Succession of bacterial community during electroactive methanogenic biofilm development under microplastic manipulation

Electrochemical methanogenesis is a promising and reliable process to convert waste streams into CH4, where the electroactive methanogenic biofilms play a key role. However, given that microplastics (MP) have now been spread ubiquitously in the environment, their regulation on the performance and succession of methanogenesis biofilm remains an enigma. Herein, we developed the single-chamber electrochemical methanogenic systems to investigate how poly (ethylene terephthalate) MP (PET-MP) regulates methanogenic biofilm formation and microbial metabolisms. The microbial volume of biofilm formed under MP exposure was similar to that without exposure.
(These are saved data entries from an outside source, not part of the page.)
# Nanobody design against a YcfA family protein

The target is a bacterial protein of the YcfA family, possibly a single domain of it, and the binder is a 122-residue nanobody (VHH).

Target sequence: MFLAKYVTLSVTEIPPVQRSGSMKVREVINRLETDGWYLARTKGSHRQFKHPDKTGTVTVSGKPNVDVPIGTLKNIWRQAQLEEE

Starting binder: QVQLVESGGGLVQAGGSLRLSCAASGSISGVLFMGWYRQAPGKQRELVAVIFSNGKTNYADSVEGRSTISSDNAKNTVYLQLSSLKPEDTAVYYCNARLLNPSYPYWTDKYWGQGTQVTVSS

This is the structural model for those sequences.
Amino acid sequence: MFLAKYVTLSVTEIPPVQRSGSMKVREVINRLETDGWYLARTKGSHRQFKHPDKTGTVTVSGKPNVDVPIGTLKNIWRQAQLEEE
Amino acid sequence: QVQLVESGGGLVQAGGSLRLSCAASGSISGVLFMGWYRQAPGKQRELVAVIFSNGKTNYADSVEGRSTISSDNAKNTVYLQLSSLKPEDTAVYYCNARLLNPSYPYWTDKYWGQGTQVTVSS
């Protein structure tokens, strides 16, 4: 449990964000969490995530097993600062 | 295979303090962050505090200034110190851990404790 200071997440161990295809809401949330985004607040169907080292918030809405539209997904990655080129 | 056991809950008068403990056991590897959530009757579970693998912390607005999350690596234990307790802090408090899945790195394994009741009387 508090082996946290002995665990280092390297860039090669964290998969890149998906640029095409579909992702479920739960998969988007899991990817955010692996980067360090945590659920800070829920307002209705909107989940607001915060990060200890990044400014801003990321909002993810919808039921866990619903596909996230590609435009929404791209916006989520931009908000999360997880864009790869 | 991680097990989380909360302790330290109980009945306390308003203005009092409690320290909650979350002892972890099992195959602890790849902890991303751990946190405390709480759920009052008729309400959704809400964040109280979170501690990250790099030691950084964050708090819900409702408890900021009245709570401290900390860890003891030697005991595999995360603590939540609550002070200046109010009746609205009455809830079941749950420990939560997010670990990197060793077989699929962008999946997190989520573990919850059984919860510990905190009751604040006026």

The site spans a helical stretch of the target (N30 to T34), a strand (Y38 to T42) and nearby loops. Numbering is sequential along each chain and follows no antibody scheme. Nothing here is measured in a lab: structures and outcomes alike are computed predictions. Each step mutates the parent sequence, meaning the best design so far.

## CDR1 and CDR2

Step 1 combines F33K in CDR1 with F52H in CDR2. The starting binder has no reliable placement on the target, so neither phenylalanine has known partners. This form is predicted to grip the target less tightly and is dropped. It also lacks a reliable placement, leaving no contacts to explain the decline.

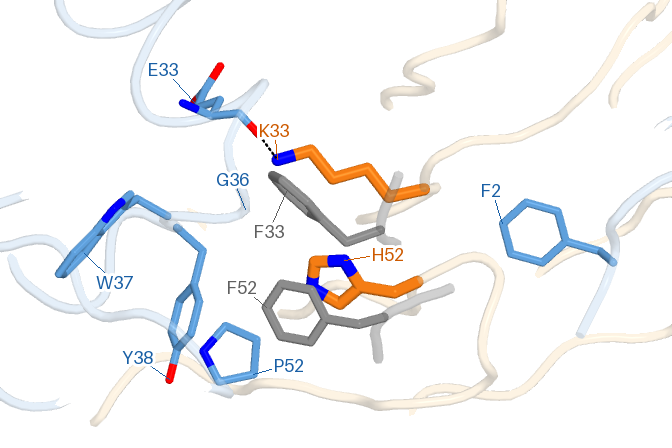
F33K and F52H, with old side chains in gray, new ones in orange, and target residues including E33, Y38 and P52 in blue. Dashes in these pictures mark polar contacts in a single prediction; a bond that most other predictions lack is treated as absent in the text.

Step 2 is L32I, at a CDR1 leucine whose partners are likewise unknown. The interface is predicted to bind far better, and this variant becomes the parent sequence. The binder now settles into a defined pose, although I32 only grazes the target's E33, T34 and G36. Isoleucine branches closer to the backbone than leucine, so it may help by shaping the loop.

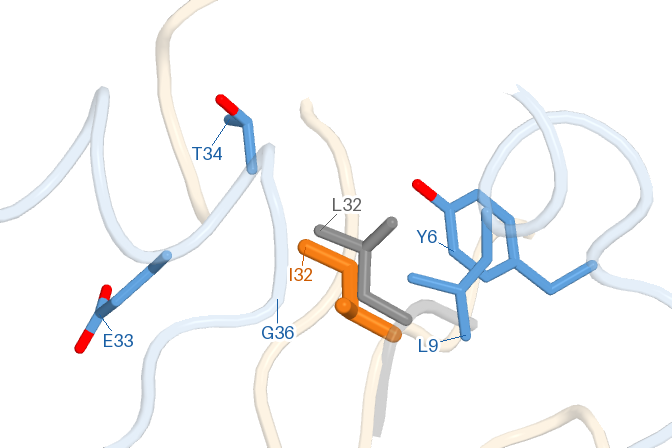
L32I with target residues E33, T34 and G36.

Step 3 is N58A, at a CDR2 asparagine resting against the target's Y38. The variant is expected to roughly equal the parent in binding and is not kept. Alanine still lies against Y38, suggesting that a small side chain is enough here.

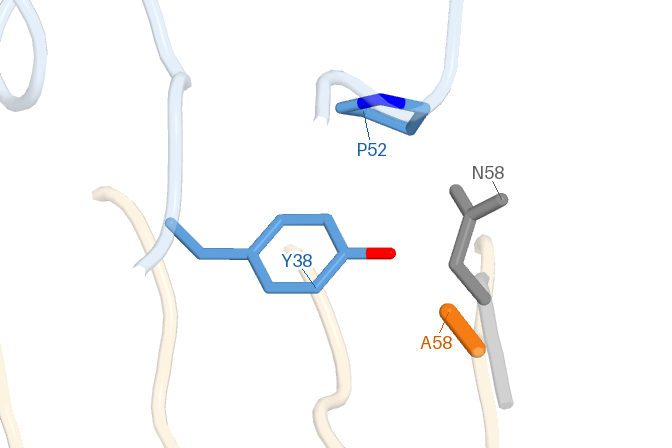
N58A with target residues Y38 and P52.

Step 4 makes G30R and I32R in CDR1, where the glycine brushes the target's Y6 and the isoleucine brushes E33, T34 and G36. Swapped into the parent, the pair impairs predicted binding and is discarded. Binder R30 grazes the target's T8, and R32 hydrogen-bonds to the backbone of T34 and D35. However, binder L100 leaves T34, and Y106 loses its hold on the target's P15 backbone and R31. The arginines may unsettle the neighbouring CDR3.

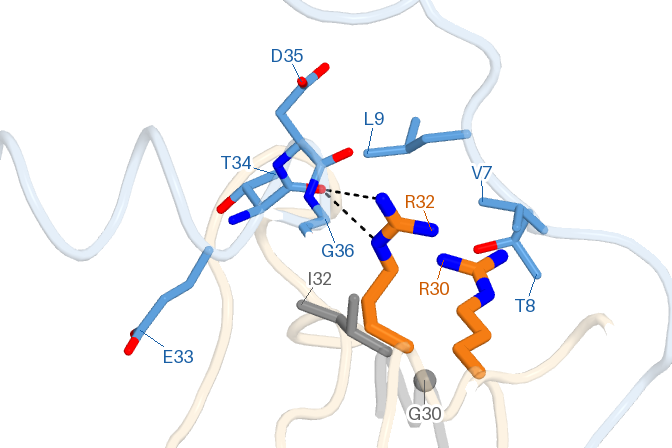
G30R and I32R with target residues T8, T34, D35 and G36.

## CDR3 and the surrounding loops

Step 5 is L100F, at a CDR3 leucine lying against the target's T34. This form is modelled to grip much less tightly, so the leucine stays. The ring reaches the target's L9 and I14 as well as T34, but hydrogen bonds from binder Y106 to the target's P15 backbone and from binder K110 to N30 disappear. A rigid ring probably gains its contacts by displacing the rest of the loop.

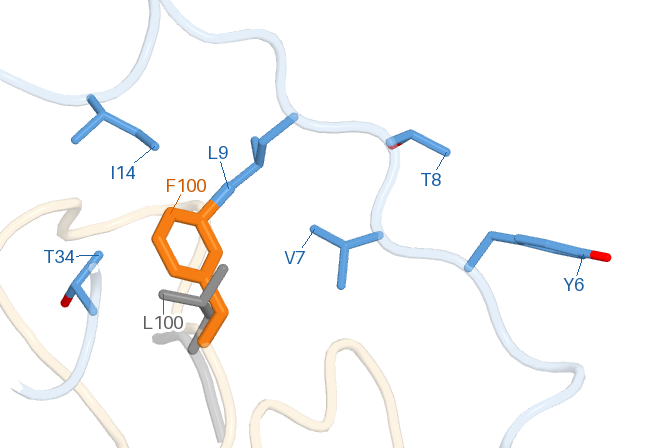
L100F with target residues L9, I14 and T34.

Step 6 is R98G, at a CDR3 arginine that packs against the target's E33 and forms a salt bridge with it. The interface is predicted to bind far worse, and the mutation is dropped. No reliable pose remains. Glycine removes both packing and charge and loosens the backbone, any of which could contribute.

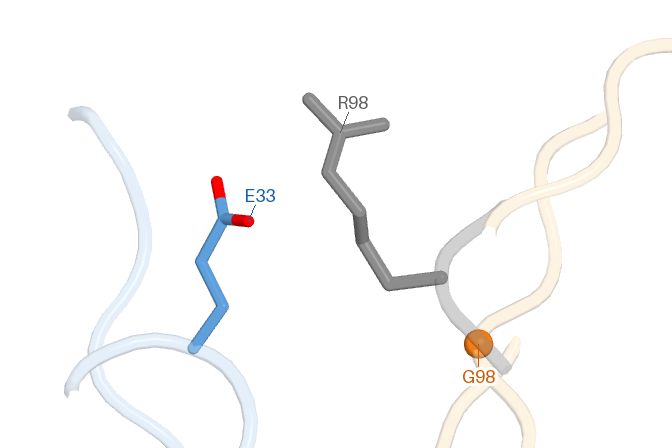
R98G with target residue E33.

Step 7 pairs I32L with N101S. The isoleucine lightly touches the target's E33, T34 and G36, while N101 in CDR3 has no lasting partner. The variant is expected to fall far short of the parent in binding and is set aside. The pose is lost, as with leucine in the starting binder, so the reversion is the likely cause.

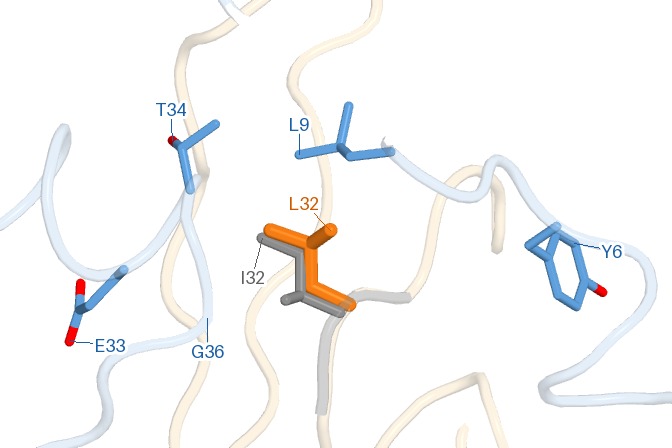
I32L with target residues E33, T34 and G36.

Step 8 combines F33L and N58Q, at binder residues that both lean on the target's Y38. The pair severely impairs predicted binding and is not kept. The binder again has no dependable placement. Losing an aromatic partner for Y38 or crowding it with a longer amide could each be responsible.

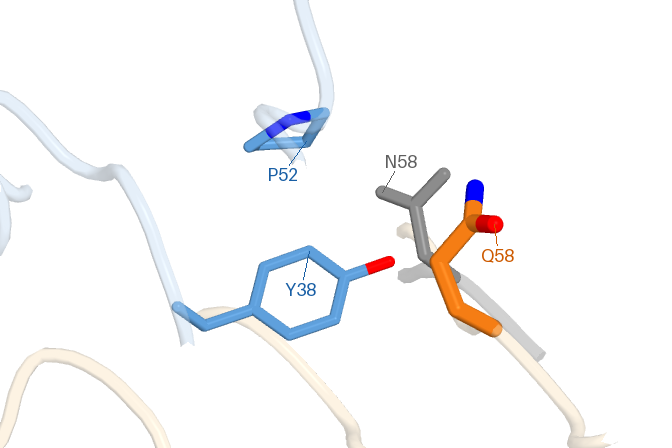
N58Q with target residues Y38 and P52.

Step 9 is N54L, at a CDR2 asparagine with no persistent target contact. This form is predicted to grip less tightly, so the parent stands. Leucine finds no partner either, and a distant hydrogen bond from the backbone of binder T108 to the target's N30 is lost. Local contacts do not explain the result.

However, the live/dead cell ratio of the microbes in the biofilm under the PET-MP exposure decreased significantly (p < 0.05). Correspondingly, the richness and diversity of the microbial community in the presence of MP were also lower. Network analysis implied the interspecific cooperation among the microbial communities to cope with the MP stress. Meanwhile, the biofilm produced more extracellular polymer substrates during the biofilm thickening, possibly as a defense against MP invasion. At the gene level, the content of methanogenic gene mcrA was found to positively linearly correlate with the cultivation cycles, both in presence (r = 0.945, p < 0.05) or absence of PET-MP (r = 0.913, p < 0.05). The outcomes of this study could provide insights into the practical application of electrochemical methanogenesis technology to upcycle the MP-polluted biowastes and to implement the Power&Waste-to-X concept better.